在民族国家话语场中,女性是一种什么样的身姿?
拟以孙犁、丁玲作品中的风景为索引,去分析女性性别身份的形成。
即女性总是呼应着民族国家话语的召唤而诞生,或者回归家庭支柱角色,或者像男人一样辗转各色战场。
但不论如何选择,形而下的身体总是性别政治角逐的关键,它映照出女性性别建构过程中难以被文化、政治、道德等消融的自然人性的一面,女性永远在寻找自我的路上。
关键词:
风景;民族国家话语;性别身份建构 中图分类号:
I206文献标志码:
A文章编号:
1002-2589(20xx)02-0166-03 任何人都在社会结构中占据一定的位置,扮演一定的角色,对于女性这个群体来说,同样也不例外。
为了发现女性角色的多样性,以及她们与男性话语体系的关系,我们不得不考察她们在民族国家话语场中的表现。
在文学艺术中,女性常常被当作民族、国家的象征,被亲切地称之为“她”,这个“她”更多的是一种母亲角色,而拯救受侮辱、受损害的“母亲”为民族国家的战斗者提供了一种颇为煽情的伦理上的凝聚力。
也就是说,在民族共同体性别化的过程中,幻象是起着至关重要的作用的。
民族共同体作为受难、被玷污的母亲这个幻象支撑着革命和战斗的正义性。
而这个幻象往往需要一些自然、风景来加以固着,如“黄河”成为中华民族的“母亲”。
在此强调的是,风景对民族国家场域中性别身份的建构起着隐蔽而重要的索引作用,本文将其放到抗战时期来具体展开上述问题。
一、女性在风景中 在民族国家场域中,风景不仅关系着民族共同体的性别化,而且暗示着男女两性性别身份的建构。

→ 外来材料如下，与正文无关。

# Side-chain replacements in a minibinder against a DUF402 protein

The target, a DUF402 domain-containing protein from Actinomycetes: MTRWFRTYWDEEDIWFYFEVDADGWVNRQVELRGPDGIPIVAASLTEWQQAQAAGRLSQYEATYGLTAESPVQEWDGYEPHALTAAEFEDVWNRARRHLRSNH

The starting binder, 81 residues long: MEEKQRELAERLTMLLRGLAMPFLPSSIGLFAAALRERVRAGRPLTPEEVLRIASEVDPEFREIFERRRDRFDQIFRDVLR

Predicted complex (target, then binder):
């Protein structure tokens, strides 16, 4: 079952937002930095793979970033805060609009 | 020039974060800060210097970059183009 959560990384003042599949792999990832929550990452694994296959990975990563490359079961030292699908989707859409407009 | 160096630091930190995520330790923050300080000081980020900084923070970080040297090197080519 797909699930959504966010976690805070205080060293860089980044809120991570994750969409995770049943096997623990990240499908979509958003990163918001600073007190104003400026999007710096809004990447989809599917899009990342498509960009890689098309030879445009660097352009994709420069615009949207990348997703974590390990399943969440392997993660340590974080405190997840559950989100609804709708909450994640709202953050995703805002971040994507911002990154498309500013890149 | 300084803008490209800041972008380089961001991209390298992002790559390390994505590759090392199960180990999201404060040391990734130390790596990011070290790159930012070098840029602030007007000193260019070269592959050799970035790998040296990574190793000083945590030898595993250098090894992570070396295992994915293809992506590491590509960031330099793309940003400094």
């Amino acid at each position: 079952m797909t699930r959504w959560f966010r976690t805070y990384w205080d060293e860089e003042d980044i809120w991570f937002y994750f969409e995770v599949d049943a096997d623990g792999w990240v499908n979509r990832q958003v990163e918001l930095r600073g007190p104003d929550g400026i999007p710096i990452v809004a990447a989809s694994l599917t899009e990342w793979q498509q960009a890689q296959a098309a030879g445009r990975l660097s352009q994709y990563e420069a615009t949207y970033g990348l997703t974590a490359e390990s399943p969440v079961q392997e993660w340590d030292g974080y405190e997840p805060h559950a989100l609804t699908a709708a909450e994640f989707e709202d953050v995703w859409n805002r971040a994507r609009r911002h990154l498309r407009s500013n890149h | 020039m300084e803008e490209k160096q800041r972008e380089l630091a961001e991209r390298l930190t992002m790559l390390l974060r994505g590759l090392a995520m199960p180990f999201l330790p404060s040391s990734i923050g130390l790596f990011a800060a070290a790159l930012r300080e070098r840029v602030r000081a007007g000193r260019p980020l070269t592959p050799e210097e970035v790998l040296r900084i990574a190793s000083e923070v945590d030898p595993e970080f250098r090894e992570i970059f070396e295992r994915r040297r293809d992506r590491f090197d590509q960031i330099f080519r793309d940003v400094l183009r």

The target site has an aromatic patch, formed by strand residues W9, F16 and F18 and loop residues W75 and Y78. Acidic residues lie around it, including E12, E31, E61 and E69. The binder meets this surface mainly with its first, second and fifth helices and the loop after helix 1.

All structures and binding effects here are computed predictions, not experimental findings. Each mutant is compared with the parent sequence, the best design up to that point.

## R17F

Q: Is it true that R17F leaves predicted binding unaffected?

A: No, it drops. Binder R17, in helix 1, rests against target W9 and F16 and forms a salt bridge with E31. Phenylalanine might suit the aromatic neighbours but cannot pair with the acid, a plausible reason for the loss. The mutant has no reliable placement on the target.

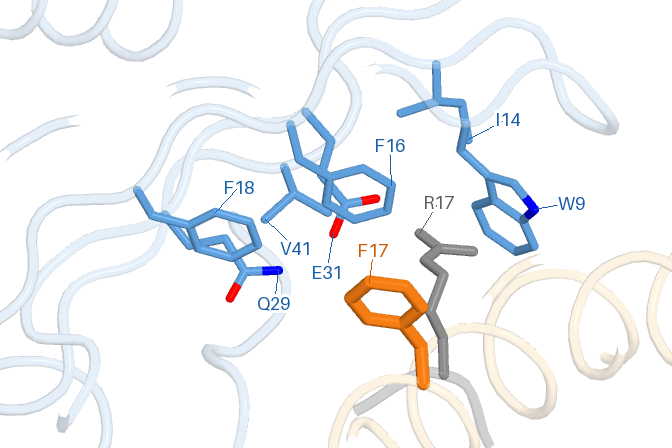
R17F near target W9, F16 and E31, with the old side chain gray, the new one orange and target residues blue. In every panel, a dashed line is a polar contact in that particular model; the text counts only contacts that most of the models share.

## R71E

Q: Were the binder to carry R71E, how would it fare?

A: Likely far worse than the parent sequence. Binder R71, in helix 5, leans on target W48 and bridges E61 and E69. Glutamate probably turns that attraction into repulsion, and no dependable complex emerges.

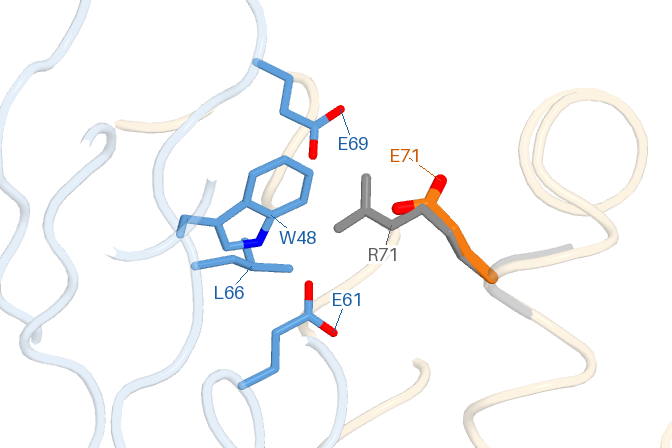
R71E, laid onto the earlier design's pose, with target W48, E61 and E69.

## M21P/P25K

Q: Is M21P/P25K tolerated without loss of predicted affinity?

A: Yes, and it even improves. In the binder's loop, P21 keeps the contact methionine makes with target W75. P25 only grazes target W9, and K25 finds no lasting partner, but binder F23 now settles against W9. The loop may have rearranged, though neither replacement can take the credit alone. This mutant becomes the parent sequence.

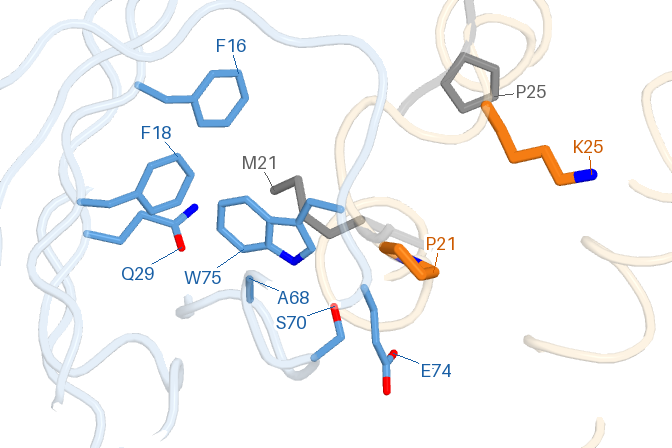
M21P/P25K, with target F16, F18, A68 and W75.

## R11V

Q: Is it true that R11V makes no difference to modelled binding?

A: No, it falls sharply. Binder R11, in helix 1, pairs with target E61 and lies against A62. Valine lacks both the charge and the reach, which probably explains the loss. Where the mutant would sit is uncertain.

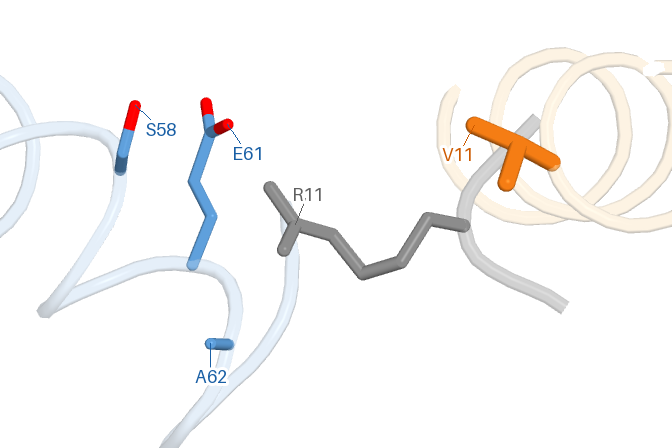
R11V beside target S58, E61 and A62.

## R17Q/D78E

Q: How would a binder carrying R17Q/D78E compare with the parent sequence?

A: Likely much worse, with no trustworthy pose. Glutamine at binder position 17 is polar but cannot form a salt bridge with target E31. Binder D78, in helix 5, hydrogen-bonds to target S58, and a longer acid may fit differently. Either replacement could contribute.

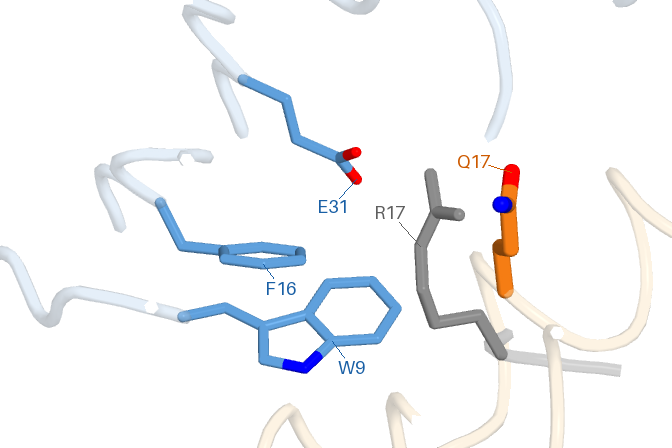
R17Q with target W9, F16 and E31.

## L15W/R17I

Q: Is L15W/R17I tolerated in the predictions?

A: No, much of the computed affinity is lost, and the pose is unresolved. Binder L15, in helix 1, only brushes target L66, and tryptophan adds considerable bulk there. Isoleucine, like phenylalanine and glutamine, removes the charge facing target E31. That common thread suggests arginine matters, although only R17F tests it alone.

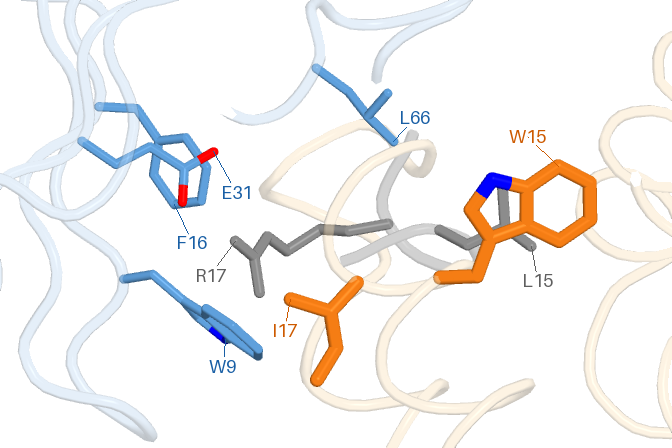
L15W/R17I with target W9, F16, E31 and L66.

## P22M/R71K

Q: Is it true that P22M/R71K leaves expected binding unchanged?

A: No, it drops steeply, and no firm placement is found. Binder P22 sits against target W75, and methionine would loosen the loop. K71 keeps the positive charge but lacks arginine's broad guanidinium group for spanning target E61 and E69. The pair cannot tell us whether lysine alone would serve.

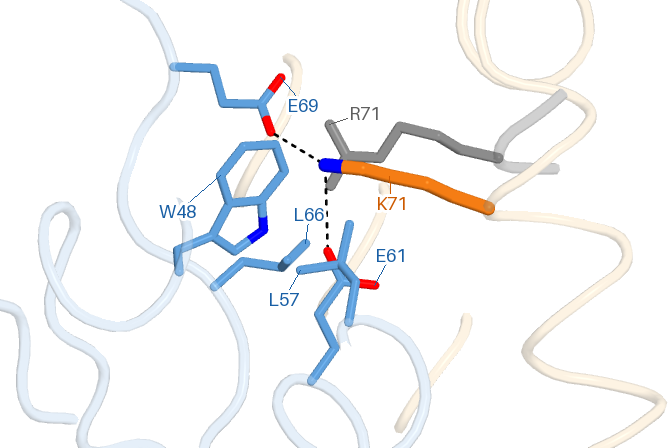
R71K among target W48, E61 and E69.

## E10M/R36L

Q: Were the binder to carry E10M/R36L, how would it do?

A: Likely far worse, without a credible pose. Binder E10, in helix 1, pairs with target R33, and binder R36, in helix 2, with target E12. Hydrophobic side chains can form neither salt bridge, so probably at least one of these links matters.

例如在抗战时期,为了突出战争氛围中的男性气质,女性被作了情色化的运用,而风景是这种情色化的绝佳的载体。
如万迪鹤的《自由射手之歌》:
两个人走到河沟的旁边了,正是一个有倾斜的下坡地点,河边的茅草和苍蒲,火一样地燃烧着蓬勃的生命,在风前呼啸,草深过了人的膝盖,蒲公英的花低下了头用柔软的花瓣吻着这两位战士土黄色的裹腿和鞋带[1]24。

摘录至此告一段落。